President Donald Trump’s recent announcement that he would send the National Guard to Portland, Oregon, may have shocked many Americans. However, this follows an already established pattern, after he sent troops into Los Angeles and Washington, D.C., and he is threatening to expand this into other cities like Chicago, Baltimore and Memphis, Tennessee. The very idea that the federal government would usurp local government control in this way, when there is no demonstrable emergency, smacks of authoritarianism and serves as political theater to distract from other ongoing controversies.

While the reality of federal agents patrolling the streets of American cities is shocking, it is also unsurprising for anyone who has followed President Trump’s rhetoric. As a private citizen and a candidate for political office, and during his presidential administrations, he has continued to use charged rhetoric that blares racist dog whistles loud enough for all to hear. In the first several months of his second term, he has deployed masked Immigration and Customs Enforcement agents for dragnet raids, signed executive orders encouraging states and cities to “crack down” on unhoused people, and discontinued federal funding for criminal legal reform programs that sought to address the root causes of crime.
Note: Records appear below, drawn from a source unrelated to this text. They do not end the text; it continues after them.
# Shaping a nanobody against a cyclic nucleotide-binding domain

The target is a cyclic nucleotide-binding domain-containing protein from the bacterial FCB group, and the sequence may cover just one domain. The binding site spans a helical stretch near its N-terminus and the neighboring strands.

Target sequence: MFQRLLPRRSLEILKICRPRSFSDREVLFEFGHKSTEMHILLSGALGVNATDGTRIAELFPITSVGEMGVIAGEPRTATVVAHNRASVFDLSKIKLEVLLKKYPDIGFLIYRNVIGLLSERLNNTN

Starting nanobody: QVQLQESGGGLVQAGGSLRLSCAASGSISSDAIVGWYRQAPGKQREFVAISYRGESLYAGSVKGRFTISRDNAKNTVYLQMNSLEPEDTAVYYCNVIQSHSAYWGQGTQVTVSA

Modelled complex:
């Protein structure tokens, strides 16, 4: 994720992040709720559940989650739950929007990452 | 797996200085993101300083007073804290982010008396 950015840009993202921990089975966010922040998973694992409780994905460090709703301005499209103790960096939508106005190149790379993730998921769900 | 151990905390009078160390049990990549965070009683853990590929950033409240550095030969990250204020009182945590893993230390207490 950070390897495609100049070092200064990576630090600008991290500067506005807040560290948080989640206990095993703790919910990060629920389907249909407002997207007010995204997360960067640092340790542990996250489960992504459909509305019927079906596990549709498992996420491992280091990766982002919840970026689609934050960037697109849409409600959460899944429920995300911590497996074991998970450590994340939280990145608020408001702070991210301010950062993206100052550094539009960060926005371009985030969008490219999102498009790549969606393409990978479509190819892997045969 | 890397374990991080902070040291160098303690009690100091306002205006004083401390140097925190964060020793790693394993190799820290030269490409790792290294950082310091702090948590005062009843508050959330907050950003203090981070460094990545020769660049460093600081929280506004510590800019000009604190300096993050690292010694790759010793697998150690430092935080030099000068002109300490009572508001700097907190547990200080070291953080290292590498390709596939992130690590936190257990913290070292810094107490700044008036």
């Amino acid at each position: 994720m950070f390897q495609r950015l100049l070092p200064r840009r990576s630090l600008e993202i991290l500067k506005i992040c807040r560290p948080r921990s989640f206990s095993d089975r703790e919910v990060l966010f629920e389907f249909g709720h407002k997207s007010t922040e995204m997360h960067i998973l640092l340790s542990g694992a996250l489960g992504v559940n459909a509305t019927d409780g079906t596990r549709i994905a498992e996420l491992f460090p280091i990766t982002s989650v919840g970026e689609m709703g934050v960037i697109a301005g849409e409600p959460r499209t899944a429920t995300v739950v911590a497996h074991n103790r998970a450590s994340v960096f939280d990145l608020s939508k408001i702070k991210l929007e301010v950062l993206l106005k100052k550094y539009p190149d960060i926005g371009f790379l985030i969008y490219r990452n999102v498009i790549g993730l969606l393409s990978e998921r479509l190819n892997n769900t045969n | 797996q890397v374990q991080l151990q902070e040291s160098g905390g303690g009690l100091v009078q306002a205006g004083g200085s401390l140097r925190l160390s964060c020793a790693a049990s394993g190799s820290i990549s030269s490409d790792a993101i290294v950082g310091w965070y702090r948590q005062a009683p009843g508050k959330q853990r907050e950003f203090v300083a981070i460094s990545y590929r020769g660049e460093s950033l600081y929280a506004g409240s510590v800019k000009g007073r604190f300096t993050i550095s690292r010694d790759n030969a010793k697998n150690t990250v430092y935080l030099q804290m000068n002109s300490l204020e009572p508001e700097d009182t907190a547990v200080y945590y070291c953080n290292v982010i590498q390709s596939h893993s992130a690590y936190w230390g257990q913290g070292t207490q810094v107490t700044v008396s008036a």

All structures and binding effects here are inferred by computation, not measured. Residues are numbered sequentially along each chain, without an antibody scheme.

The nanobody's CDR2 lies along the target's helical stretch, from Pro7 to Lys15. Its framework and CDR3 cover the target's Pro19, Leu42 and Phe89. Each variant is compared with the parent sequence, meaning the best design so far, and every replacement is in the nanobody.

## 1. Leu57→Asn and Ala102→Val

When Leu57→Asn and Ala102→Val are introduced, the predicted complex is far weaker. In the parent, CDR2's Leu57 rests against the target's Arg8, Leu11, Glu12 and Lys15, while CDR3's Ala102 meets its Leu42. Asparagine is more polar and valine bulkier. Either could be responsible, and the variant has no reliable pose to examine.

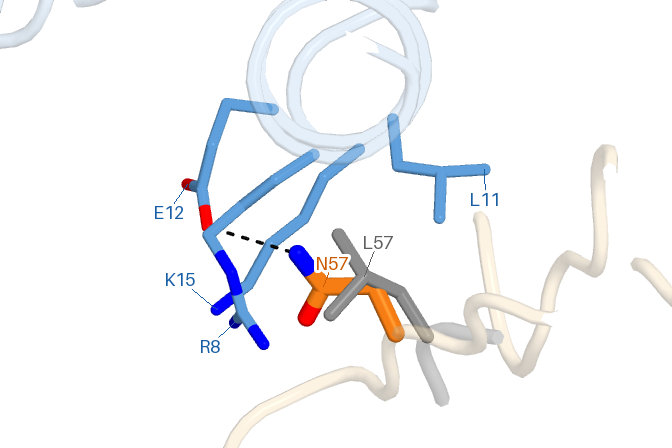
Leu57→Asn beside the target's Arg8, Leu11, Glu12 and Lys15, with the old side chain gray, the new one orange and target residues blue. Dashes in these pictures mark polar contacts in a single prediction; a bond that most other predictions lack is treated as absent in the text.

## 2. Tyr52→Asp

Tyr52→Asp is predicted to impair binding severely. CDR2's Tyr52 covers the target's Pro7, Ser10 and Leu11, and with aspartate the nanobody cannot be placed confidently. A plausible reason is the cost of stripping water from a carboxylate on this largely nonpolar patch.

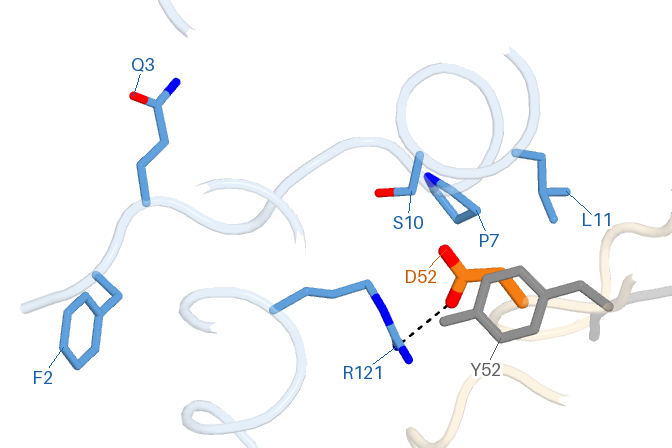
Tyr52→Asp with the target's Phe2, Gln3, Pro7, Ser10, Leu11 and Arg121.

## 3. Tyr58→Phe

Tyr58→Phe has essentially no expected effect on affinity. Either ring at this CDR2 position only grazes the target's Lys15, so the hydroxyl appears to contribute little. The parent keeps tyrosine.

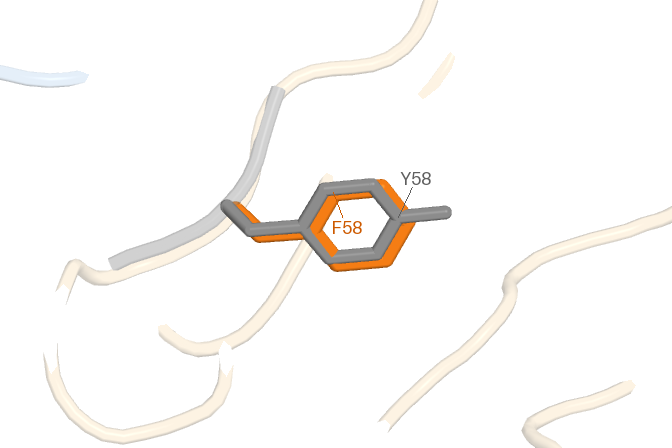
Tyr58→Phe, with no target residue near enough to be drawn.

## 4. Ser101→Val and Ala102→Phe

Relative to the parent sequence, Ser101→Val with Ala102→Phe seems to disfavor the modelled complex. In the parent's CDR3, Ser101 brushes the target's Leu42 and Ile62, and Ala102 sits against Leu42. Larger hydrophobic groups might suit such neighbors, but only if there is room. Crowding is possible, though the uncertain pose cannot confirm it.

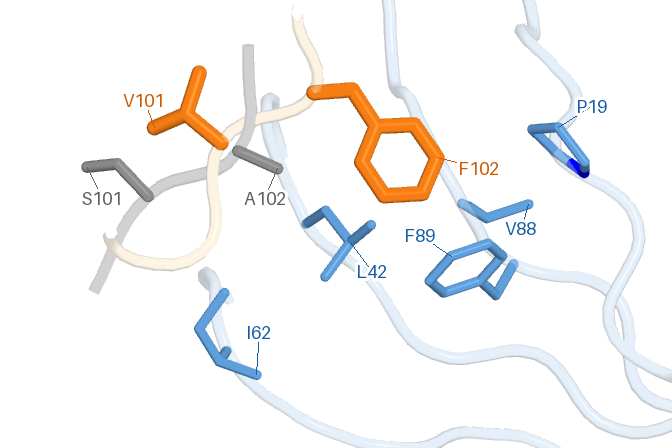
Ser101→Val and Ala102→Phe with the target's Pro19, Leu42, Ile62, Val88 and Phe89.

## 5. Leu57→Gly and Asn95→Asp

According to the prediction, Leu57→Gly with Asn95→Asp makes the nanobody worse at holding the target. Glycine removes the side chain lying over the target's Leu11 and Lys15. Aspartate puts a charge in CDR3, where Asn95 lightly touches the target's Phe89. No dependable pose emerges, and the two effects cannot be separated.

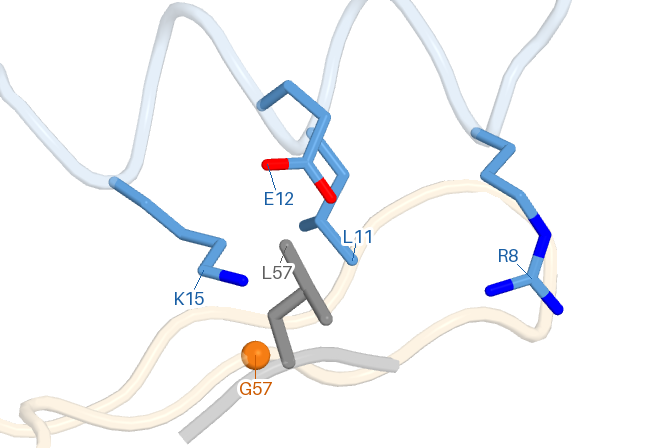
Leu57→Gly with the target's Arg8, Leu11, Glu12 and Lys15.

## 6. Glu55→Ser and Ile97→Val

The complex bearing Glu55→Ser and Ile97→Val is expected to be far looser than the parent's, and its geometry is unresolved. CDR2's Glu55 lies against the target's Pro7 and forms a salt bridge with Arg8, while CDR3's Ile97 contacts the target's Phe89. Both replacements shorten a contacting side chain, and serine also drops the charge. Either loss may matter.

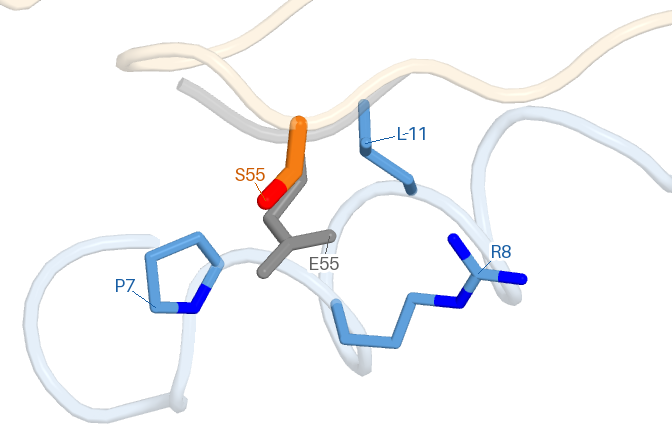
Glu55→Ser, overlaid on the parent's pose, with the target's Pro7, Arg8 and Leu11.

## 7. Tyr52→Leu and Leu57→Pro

He justifies these actions by fear-mongering over supposedly record-high crime in our communities, which most data plainly refute. To be clear, we must do all we can to prevent crime — something I believe every American values.

I also believe that there are other values that unite us all, including that every person should have access to opportunity; that each of us is more than the worst thing we have ever done; and that every person deserves to feel safe in his or her community.

In a sense, the crime rate is irrelevant. Whether rates are high or low, we should be seeking out solutions that work to support public safety and help communities thrive, adhering to the values that unite us.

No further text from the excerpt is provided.